MOLDING PUBLIC OPINION
Shaheen's book is especially frightening because movies and television mold American public opinion, said David Mack of the Middle East Institute, a Washington think tank.
"It is incumbent upon every serious film director and producer to read this book and take some of these lessons to heart," said Mack.
Hundred of movies dating back to 1914 portray Arabs as the "quintessential evil," Shaheen said, citing the 2000 Paramount release, "Rules of Engagement," as a film that "reinforces historically damaging stereotypes (and) promotes a dangerously generalized portrayal of Arabs as rabidly anti-American."
The movie's opening scenes show Arab children and women in burqas firing at the U.S. Embassy in Sanaa, Yemen. A U.S. Army officer orders his troops to fire on the civilians.
That film and 13 others that show Americans killing Arabs credit the U.S. Defense Department for providing equipment, personnel and technical assistance, Shaheen writes.
Hollywood has remained mum on the entire topic.
Rich Taylor, a spokesman for the Motion Picture Association of America, told Reuters he had not seen Shaheen's book and could not comment on its conclusions.
Part of the problem, says Shaheen, is that the major film studios -- which over the years were pressured to abandon negative images of women, blacks and other minorities -- have faced little criticism of their portrayals of Arabs.
Time magazine film critic Richard Schickel agreed.
"Particularly after the collapse of the Soviet Union and the end of the Cold War, (Hollywood) did turn to Arabs as villains in movies," he said. "The Arabs did not have, initially, their equivalent of the Anti-Defamation League to step up and protest when those stereotypes were put up."
THE AMERICAN ARAB
Nor has Hollywood spared the Arab next door, Shaheen says.

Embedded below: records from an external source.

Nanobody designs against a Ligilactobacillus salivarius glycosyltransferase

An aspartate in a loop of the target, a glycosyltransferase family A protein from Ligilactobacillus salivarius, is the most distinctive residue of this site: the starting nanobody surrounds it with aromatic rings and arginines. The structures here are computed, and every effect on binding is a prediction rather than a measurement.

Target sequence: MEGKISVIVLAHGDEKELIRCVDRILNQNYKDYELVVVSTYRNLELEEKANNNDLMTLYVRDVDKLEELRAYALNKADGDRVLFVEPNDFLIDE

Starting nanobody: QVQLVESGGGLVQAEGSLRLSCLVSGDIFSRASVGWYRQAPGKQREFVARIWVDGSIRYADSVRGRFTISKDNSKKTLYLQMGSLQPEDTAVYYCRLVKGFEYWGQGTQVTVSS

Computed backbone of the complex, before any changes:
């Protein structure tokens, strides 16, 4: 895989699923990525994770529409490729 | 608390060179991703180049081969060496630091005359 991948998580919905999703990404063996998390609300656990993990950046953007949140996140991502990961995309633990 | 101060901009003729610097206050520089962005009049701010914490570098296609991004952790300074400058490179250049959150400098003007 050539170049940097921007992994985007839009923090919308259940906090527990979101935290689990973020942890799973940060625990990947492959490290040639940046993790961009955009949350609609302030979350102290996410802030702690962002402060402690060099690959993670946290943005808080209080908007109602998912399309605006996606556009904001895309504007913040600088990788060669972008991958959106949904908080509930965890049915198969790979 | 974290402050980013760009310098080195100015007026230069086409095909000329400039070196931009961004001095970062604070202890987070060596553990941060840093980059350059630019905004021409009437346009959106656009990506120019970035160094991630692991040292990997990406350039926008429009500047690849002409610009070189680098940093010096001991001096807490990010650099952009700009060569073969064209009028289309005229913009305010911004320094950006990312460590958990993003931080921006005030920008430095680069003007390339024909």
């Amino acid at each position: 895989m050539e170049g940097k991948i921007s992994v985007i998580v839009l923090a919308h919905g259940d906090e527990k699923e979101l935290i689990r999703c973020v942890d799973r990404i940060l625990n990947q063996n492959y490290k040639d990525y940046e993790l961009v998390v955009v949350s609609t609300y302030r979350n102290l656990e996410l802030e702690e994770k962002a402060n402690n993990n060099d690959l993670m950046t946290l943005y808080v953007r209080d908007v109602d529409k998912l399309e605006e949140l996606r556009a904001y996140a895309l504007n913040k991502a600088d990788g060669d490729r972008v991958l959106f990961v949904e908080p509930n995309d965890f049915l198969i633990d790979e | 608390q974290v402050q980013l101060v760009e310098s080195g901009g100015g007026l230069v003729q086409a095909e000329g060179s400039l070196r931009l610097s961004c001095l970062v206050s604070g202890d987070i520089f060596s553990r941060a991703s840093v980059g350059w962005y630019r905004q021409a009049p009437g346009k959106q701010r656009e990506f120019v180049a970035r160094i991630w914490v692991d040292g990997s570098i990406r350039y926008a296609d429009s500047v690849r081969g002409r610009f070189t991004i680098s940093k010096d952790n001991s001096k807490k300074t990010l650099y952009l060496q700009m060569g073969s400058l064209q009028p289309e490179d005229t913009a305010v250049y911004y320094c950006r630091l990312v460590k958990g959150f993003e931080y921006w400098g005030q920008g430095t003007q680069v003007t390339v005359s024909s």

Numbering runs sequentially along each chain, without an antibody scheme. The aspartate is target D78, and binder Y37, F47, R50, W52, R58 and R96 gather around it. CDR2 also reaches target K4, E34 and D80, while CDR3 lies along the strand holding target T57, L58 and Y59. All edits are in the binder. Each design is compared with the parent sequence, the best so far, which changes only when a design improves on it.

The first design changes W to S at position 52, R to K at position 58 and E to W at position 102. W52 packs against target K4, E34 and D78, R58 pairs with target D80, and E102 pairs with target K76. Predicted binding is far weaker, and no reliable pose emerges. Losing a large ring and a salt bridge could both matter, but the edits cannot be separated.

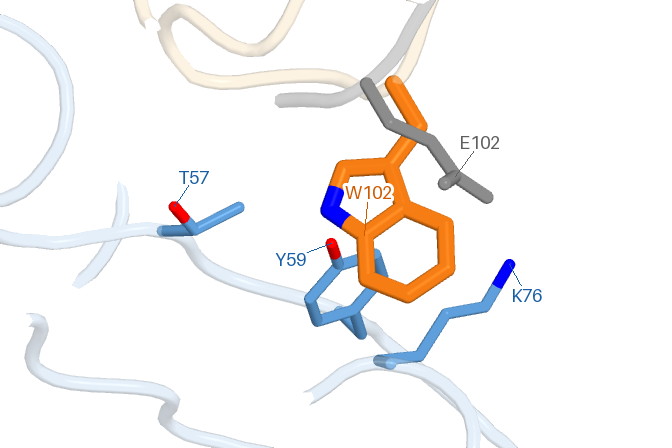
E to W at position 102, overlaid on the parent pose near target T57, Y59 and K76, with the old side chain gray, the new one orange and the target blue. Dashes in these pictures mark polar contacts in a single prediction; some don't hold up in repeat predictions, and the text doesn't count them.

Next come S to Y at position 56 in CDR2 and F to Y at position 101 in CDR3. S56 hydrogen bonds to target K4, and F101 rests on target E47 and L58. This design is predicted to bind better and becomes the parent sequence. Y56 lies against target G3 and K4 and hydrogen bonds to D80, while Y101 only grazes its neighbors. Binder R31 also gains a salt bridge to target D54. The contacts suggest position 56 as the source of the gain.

"There have been less than two dozen films made where Americans of Arab heritage appear or are recognizable on movie screens, and most of those images show us as carbon copies of the Arab Muslim stereotype," he said, noting that 75 percent of Americans of Arab heritage were actually Christian.
"You have all these characters that are Jewish, that are Italian, that are Hispanic, that are Asian. They're all American, but they have these wonderful roots," he said. "But where is the character that talks about falafel?" Falafel, made of ground chickpeas, is a typical food in some Arab countries.
Shaheen grew up in Clairton, a steel town outside Pittsburgh. He worked his way through college in the mills, doing hard labor with people of all colors and religions.
For many years, Shaheen taught mass communications at Southern Illinois University before retiring to South Carolina seven years ago. Now, he lectures about ways to overcome prejudice and stereotypes. He also encourages Arab-Americans to enter journalism and other media-oriented professions.
One of his earlier books, "The TV Arab," is used at many U.S. universities in courses on race and prejudice.
His newest project will focus on Arab-American characters in the movies and television -- or rather the lack of them.
Veteran White House correspondent Helen Thomas, who also has Arab ancestry, has described Shaheen as a "one-man anti-defamation league who has exposed Hollywood's denigration of Arabs in most, if not all, of its films."